350 - The diurnal timing of antenatal steroids affects the circadian and functional development of fetal lung, placenta, and hypothalamus tissues

Publication Number: 1334.350

Lynn Mercer, Harbor UCLA/ Cedars-Sinai Fellowship, Torrance, CA, United States; Gourav Chandan, Lundquist Institute at Harbor UCLA, Torrance, CA, United States; Siddarth Amuthan, Harbor- UCLA Cedar sinai, Torrance, CA, United States; Ying Wang, The Lundquist Institute, Torrance, CA, United States; Jie Liu, Lundquist Institute, Torrance, CA, United States; Celia Yu, The Lundquist Institute for Biomedical Innovation, Torrance, CA, United States; Virender K.. Rehan, Lundquist Institute for Biomedical Innovation at Harbor-UCLA Medical Center, Torrance, CA, United States

Background: Antenatal steroids given to women at risk for premature delivery accelerate lung maturation in the fetus, significantly improving outcomes by accelerating lung development. The appropriate dosing regimen, optimal timing, and selection of patients who will benefit are still not fully established.

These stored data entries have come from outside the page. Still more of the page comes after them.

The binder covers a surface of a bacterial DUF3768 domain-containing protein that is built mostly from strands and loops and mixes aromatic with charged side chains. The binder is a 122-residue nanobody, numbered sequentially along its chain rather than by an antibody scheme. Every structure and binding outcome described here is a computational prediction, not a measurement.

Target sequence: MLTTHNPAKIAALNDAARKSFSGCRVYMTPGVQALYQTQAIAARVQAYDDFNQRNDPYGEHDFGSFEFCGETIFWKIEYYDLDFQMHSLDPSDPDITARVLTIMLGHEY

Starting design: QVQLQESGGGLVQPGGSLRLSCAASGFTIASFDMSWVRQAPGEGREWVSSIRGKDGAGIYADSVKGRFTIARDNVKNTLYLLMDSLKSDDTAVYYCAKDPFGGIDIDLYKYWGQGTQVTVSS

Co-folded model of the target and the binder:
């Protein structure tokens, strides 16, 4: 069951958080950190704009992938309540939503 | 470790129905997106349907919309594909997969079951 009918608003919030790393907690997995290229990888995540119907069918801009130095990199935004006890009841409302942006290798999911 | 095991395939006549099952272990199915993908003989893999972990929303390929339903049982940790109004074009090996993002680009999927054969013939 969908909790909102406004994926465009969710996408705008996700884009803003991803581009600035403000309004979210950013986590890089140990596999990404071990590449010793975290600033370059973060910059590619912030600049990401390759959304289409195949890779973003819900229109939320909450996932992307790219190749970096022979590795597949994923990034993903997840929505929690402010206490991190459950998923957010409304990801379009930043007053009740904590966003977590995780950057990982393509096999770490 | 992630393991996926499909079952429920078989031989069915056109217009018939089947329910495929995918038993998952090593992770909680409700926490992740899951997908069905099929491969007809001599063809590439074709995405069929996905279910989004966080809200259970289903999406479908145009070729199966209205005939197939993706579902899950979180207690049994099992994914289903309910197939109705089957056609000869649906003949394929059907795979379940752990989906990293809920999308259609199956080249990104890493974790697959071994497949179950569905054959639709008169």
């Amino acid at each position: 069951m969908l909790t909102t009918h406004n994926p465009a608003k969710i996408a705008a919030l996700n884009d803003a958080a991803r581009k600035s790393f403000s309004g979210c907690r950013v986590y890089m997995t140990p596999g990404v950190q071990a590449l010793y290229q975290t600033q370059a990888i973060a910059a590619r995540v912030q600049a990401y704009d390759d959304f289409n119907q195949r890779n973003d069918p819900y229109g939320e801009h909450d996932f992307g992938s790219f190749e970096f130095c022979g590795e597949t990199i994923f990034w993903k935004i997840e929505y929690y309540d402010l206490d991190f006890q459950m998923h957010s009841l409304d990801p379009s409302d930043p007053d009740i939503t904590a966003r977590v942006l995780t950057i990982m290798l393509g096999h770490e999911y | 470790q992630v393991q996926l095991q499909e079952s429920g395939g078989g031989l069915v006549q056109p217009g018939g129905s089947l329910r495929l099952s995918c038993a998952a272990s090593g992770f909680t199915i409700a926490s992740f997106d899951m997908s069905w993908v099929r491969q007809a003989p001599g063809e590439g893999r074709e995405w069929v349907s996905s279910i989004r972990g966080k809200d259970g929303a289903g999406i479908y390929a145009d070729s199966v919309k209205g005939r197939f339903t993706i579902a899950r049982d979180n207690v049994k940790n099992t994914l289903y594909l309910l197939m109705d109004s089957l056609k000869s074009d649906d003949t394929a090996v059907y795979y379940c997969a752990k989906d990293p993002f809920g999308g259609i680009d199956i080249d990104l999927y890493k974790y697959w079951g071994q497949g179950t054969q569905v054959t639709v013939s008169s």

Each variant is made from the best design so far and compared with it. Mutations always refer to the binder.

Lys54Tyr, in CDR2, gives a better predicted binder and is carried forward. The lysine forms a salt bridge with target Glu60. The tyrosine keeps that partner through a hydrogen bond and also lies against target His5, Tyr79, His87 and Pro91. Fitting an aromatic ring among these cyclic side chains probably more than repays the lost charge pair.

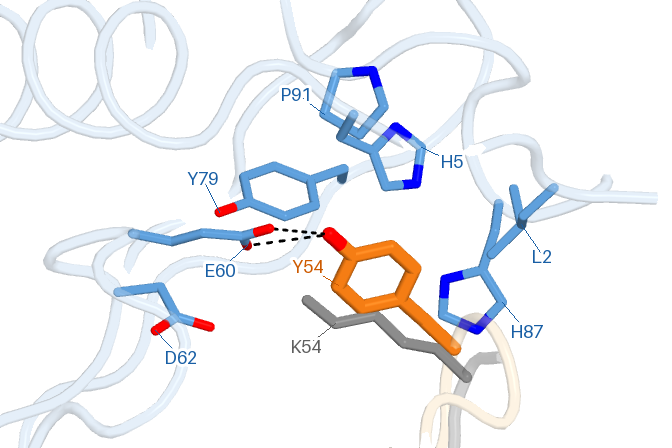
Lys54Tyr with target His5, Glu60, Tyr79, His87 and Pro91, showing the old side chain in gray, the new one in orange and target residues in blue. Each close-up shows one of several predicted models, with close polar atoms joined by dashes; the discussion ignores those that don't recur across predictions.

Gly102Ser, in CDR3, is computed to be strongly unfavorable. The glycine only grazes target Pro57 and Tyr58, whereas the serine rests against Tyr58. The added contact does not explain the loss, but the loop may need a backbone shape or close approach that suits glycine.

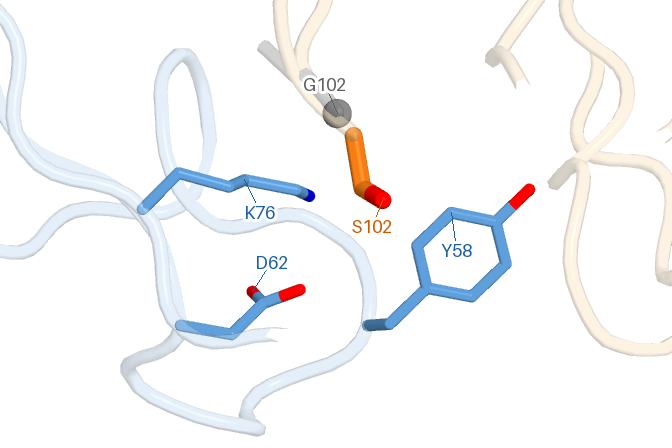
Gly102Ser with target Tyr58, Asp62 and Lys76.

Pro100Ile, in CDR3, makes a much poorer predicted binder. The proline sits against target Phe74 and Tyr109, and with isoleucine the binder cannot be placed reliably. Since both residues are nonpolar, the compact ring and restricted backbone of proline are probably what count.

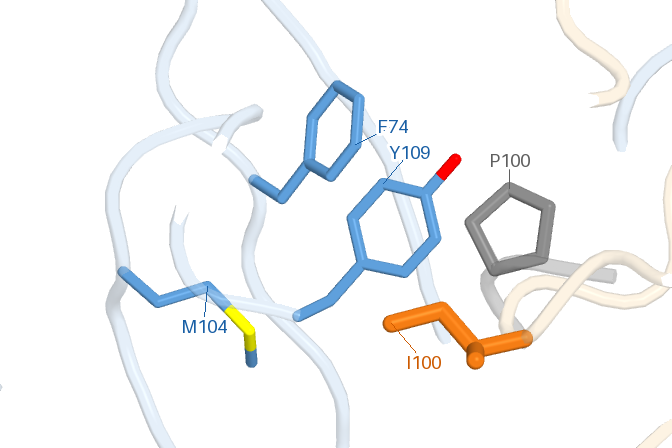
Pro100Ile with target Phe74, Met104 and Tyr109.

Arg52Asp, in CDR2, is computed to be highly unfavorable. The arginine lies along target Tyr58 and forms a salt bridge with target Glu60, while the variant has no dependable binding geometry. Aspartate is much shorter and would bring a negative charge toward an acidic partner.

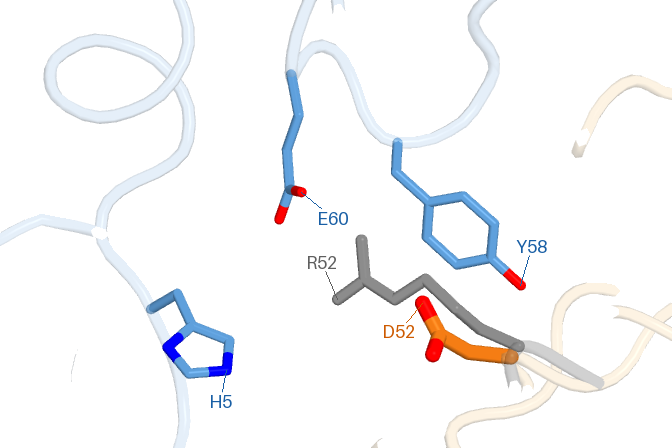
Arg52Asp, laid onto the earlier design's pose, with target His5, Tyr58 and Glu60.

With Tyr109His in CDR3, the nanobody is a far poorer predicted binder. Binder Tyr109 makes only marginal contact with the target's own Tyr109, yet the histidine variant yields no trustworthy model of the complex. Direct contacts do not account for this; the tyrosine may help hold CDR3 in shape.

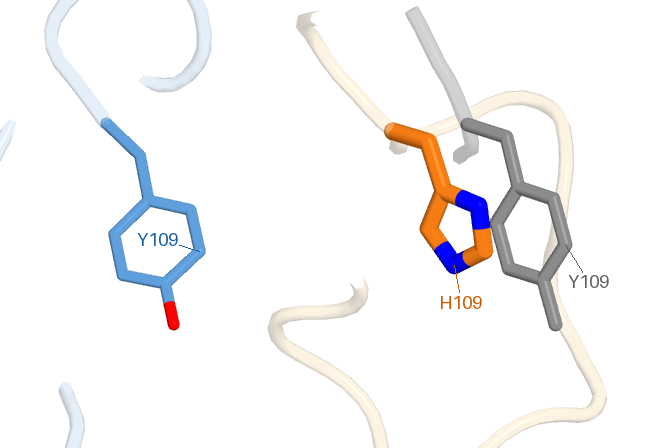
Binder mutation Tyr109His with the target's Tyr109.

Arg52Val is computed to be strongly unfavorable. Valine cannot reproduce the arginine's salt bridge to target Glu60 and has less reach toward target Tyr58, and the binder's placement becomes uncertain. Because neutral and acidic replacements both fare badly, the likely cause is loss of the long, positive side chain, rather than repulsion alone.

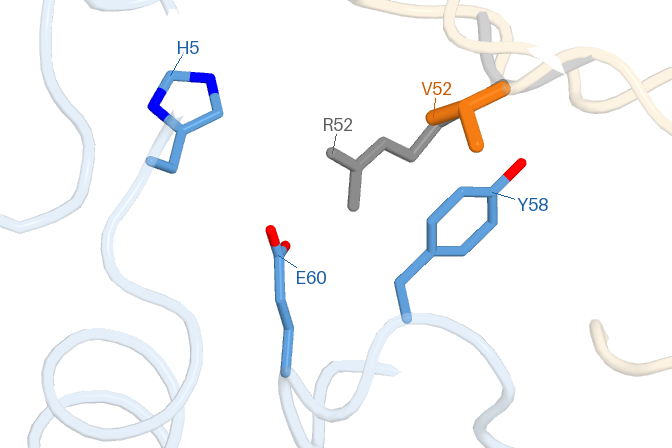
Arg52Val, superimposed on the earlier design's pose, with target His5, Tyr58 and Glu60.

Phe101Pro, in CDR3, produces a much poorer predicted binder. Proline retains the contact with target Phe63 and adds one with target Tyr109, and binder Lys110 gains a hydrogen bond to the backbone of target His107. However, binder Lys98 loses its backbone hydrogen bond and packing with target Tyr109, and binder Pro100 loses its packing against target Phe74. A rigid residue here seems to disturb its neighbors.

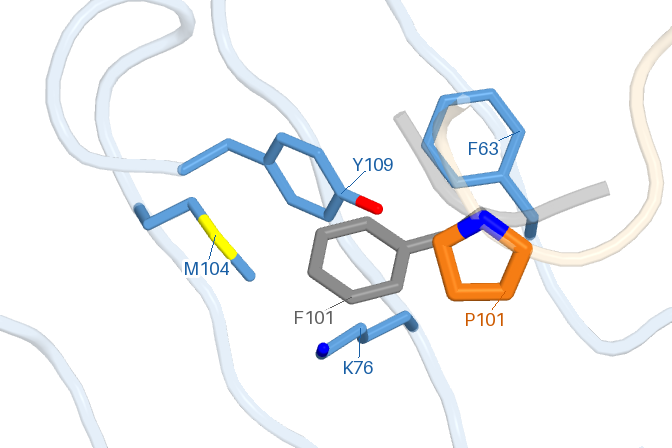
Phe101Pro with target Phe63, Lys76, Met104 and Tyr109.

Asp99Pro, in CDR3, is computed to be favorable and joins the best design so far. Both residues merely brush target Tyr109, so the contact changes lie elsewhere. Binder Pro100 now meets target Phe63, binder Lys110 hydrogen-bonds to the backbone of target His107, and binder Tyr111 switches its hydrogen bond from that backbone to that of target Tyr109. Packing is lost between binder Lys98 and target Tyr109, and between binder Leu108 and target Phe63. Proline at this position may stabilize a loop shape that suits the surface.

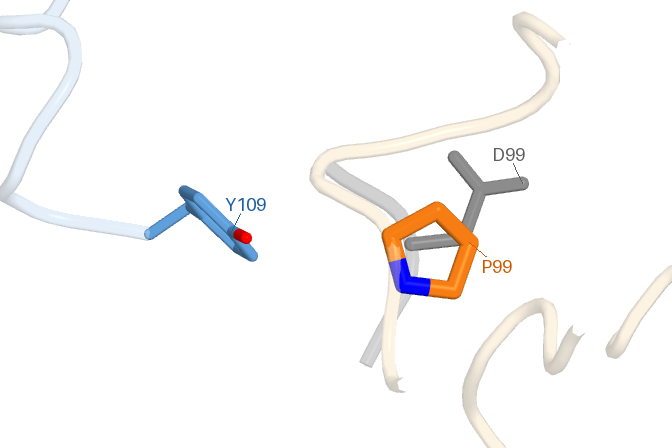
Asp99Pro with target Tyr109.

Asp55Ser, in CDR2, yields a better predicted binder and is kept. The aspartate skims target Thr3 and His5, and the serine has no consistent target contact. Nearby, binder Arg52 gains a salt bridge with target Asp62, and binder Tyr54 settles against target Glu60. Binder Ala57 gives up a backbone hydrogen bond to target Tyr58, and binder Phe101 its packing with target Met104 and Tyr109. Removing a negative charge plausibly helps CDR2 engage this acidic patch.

Objective: Although it is known that steroids interact with the circadian clock at transcriptional, translational, and posttranslational levels, the effect of diurnal timing of antenatal steroids administration on fetal lung maturity have not been examined. We hypothesized that administering antenatal glucocorticoids ‘in phase’ with the normal peak endogenous glucocorticoid activity may increase the fetal lung maturation response but may be associated with increased neurotoxicity.

Design/Methods: Pregnant Sprague-Dawley rat dams were given dexamethasone on embryonic day (e)18 and 19. The groups were given the medication either at 08:00 hr during their normal sleep cycle (AM group) or 20:00 hr during the normal wake cycle (PM group). The pregnant dams were sacrificed and fetal tissues were collected 48 hr after the initial treatment. Real time qRT-PCR was performed on lung tissue to evaluate relative fold-change of gene transcripts associated with lung maturation and circadian clock. Western blot analysis was used to evaluate changes to protein quantities of key lung development markers. The placenta and hypothalamus were evaluated to determine if peripheral clocks in these key fetal tissues are similarly responsive and to evaluate for apoptosis in the hypothalamus.

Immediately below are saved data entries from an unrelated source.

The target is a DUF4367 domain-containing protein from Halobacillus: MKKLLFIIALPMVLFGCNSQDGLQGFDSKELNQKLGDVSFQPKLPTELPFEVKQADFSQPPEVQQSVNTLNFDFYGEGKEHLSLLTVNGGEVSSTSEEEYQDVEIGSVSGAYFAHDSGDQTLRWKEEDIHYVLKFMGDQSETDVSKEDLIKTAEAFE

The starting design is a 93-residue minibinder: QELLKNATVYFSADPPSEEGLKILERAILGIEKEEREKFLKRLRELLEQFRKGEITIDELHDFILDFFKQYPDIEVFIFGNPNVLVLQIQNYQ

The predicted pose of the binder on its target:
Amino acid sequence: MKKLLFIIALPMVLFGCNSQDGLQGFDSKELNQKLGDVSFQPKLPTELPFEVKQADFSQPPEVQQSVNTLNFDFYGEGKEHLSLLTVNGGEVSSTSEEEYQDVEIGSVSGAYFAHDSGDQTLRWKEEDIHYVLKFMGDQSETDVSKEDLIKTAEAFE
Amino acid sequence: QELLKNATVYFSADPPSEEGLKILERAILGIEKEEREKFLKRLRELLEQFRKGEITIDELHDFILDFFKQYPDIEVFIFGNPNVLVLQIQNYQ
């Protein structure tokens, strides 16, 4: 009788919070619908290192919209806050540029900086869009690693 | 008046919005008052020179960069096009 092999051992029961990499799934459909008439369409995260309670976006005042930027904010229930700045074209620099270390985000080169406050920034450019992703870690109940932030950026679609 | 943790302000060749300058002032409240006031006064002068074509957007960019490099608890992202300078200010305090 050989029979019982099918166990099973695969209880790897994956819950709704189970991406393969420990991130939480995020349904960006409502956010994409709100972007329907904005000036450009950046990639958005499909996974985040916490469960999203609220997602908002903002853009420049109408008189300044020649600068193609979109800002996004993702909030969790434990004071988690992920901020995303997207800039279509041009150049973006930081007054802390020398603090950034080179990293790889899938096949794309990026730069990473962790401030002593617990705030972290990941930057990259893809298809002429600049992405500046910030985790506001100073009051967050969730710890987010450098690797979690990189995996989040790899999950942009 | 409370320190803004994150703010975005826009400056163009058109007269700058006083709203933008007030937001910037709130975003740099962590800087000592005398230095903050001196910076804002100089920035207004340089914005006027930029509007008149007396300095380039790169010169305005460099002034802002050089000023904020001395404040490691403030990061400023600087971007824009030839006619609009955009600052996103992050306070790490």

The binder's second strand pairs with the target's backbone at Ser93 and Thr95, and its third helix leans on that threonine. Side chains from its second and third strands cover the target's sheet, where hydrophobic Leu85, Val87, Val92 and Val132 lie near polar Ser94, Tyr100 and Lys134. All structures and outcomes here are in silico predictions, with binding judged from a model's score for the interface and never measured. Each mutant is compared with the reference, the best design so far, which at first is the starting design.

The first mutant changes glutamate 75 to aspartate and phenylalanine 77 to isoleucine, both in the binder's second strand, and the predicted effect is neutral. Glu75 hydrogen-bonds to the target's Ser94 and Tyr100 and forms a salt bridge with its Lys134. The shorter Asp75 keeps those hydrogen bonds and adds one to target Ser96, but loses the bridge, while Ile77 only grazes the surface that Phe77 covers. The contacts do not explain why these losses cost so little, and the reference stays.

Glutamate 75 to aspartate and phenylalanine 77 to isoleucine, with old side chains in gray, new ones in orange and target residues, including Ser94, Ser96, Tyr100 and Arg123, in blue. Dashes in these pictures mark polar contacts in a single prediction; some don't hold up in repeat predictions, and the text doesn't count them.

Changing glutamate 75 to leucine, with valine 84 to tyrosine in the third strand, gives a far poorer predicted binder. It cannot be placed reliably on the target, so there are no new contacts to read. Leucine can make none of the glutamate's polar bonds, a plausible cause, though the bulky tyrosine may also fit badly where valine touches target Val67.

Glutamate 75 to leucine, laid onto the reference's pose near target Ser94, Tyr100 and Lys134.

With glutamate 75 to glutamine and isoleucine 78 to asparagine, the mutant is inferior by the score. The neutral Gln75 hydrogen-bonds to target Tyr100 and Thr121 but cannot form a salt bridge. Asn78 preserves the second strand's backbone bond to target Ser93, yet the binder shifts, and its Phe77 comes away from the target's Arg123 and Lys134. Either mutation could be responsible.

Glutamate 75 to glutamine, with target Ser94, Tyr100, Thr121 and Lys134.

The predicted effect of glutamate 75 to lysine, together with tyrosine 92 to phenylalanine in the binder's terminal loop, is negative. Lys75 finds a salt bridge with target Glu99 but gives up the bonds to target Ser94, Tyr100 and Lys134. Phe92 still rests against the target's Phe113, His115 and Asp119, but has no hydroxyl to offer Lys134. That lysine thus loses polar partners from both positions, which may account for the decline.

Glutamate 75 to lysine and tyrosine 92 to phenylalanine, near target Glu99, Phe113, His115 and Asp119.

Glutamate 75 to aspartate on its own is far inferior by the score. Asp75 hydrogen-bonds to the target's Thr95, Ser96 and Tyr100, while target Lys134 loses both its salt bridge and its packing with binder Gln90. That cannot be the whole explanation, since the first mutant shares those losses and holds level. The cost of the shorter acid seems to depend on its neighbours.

Results: There was upregulation of transcription of surfactant proteins and other markers of fetal lung development in the PM group compared to the AM group (p < 0.05). These responses were also confirmed at the protein level. The basal expression of clock genes (CLOCK, ARNTL, Per, Cry, NR1D1) were significantly higher in the PM group compared to the AM group in the lung tissue but did not change with steroid administration. Placental clocks showed statistically significant difference in AM and PM transcription of Per2 and NR1D2, suggesting that placental tissue also has diurnal variation.

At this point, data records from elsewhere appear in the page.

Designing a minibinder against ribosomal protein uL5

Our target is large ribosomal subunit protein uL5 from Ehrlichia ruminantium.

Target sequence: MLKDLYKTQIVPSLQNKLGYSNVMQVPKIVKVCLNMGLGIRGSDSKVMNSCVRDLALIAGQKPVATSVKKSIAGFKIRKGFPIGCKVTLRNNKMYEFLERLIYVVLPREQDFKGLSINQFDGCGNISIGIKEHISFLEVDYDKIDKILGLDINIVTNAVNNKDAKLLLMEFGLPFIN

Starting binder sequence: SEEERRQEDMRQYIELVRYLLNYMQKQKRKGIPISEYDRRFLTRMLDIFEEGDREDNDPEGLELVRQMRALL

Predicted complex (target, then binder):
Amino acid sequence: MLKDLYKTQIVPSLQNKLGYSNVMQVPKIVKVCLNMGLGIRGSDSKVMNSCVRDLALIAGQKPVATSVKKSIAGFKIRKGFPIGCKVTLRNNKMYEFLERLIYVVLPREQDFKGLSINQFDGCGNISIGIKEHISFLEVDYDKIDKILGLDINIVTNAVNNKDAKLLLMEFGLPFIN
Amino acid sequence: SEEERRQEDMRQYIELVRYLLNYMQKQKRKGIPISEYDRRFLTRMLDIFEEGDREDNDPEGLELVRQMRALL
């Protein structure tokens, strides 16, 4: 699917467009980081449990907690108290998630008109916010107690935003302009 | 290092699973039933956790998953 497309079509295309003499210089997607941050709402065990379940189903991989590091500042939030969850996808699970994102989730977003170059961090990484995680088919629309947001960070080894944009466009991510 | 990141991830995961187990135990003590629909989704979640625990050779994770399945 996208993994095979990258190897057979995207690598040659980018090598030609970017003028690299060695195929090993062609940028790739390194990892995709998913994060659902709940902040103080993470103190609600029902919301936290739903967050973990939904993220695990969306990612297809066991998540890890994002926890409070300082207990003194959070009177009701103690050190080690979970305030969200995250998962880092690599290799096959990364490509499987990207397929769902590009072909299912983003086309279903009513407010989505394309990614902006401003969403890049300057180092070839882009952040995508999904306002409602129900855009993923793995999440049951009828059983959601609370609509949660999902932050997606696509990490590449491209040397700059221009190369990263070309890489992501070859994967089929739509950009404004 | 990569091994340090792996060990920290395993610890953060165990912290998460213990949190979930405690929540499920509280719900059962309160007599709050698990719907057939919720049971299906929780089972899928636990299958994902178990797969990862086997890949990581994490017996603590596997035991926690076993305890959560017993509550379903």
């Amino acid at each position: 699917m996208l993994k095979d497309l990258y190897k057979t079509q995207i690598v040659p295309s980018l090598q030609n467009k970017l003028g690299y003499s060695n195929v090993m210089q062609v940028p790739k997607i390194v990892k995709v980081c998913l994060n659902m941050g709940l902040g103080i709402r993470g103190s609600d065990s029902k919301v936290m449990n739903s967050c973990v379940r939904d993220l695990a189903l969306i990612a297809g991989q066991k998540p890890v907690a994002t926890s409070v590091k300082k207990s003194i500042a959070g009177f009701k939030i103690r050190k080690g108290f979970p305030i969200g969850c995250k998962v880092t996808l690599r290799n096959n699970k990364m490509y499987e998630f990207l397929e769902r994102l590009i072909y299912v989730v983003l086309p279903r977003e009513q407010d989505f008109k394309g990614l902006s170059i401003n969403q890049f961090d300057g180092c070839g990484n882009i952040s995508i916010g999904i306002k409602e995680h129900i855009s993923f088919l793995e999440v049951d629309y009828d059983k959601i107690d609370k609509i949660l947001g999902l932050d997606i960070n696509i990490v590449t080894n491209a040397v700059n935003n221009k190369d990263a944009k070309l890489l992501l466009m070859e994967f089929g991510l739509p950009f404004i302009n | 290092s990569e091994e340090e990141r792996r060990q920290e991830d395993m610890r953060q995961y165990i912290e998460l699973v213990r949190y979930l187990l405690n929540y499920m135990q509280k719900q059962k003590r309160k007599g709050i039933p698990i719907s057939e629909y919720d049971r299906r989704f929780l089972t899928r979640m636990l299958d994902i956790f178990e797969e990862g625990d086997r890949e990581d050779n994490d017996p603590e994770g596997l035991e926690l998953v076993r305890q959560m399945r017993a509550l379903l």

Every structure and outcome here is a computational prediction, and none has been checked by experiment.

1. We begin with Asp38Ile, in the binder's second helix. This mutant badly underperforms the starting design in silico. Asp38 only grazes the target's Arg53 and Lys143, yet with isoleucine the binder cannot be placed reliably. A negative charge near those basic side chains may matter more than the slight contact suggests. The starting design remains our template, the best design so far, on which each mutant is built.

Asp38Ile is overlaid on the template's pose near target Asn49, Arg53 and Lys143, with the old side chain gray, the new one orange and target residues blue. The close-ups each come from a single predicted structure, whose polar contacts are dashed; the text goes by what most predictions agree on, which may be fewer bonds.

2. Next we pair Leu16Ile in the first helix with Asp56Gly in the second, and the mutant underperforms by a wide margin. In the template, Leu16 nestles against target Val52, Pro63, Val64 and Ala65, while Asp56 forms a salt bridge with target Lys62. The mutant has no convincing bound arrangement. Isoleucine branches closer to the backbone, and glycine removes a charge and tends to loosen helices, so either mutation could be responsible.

Conclusion(s): Fetal lungs showed enhanced expression of genes consistent with maturation when antenatal corticosteroids were administered in alignment with the natural diurnal variation of endogenous steroids. Circadian variation in clock genes may drive the differential response to antenatal steroids based on the timing of administration. Our data demonstrates that the time of day when steroids are administered may influence their effectiveness.